Data entries:
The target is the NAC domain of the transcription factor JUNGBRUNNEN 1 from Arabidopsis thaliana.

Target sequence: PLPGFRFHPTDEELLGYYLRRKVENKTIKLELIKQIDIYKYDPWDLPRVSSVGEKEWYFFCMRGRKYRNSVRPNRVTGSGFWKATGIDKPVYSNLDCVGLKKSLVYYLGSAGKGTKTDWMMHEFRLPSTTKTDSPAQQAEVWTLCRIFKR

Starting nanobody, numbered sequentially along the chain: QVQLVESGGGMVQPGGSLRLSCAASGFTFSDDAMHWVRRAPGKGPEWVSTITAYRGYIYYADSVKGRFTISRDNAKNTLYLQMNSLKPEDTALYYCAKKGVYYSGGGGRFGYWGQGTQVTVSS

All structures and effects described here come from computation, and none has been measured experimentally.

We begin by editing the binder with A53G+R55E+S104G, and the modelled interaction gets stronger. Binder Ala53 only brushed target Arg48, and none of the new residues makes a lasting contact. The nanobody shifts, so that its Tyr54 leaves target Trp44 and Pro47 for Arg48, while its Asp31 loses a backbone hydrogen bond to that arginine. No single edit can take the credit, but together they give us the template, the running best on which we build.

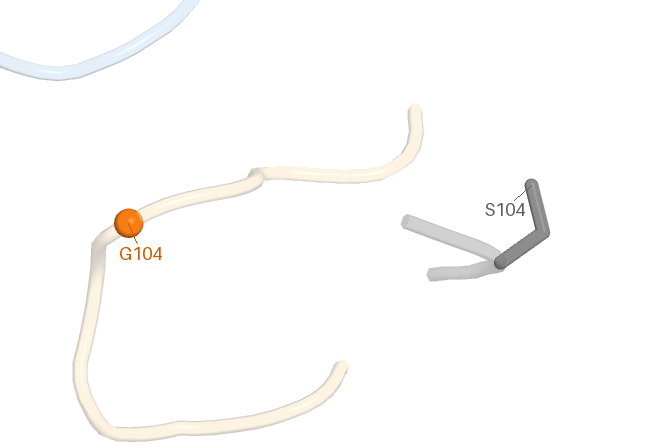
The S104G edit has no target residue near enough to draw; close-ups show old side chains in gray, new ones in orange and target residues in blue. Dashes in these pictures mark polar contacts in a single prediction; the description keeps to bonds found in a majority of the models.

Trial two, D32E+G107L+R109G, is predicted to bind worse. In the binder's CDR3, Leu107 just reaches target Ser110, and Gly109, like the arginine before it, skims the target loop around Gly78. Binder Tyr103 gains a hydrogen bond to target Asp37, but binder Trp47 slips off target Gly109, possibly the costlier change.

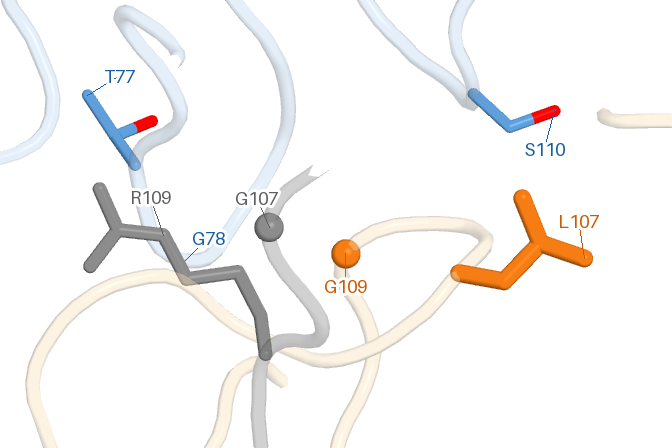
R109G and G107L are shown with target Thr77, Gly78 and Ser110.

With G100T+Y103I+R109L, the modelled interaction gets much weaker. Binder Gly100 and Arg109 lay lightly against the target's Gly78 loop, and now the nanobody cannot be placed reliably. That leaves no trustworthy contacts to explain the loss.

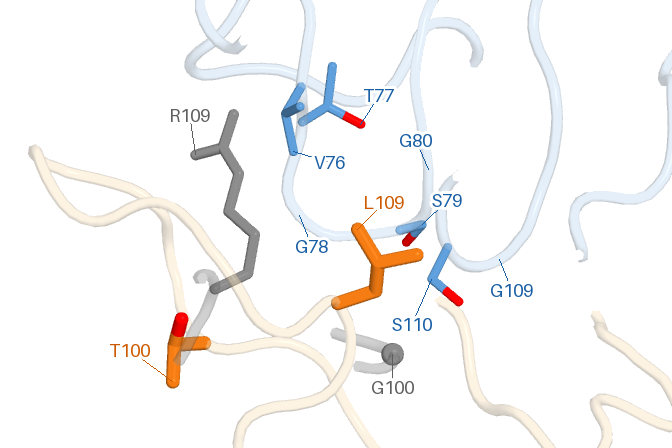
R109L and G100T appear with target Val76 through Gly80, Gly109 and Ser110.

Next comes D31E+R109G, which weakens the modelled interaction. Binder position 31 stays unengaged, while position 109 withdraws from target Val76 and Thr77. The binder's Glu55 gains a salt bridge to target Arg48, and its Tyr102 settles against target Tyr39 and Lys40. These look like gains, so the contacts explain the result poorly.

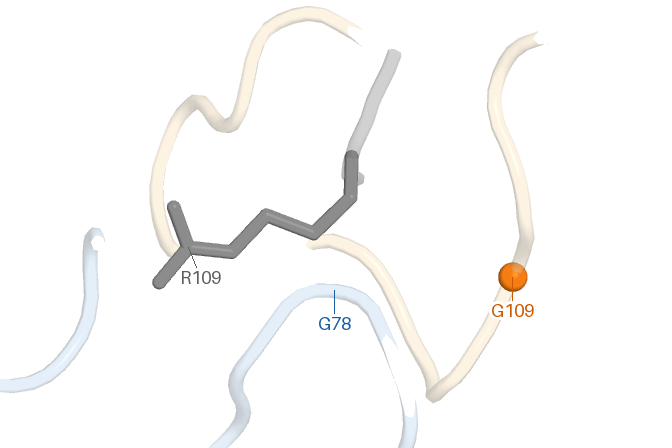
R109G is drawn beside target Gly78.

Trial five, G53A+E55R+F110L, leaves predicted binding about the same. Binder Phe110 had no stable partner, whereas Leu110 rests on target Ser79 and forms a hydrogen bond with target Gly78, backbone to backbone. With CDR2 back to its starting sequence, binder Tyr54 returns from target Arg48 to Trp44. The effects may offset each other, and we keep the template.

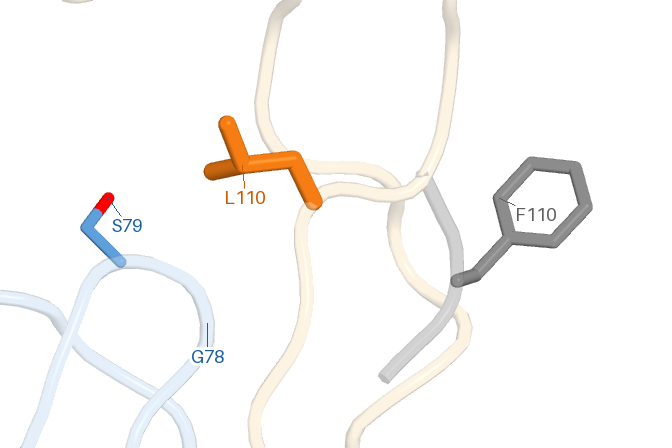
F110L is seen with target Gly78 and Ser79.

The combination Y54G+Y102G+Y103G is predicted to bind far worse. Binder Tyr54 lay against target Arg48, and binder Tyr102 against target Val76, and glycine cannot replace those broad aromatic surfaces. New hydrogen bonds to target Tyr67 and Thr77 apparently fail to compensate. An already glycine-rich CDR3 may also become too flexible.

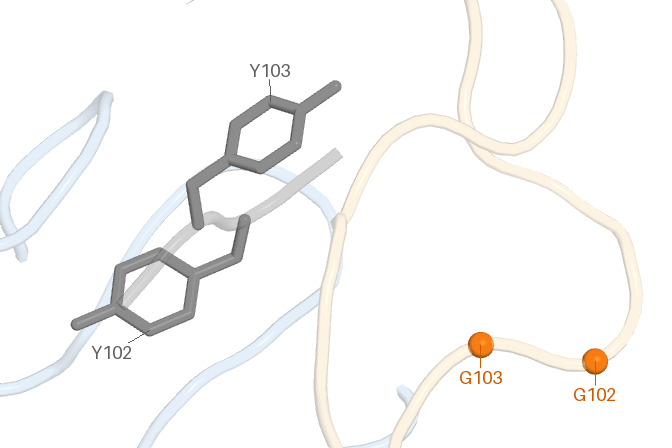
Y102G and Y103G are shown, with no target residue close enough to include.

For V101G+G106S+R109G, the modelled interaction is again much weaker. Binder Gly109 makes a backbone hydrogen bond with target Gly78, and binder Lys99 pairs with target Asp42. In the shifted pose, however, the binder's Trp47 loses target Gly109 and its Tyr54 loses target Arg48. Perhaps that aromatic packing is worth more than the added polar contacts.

**Problem details**
Check each line of the data for "effects". Copy the lines where it turns up.

**Task output**
All structures and effects described here come from computation, and none has been measured experimentally.
Trial five, G53A+E55R+F110L, leaves predicted binding about the same. Binder Phe110 had no stable partner, whereas Leu110 rests on target Ser79 and forms a hydrogen bond with target Gly78, backbone to backbone. With CDR2 back to its starting sequence, binder Tyr54 returns from target Arg48 to Trp44. The effects may offset each other, and we keep the template.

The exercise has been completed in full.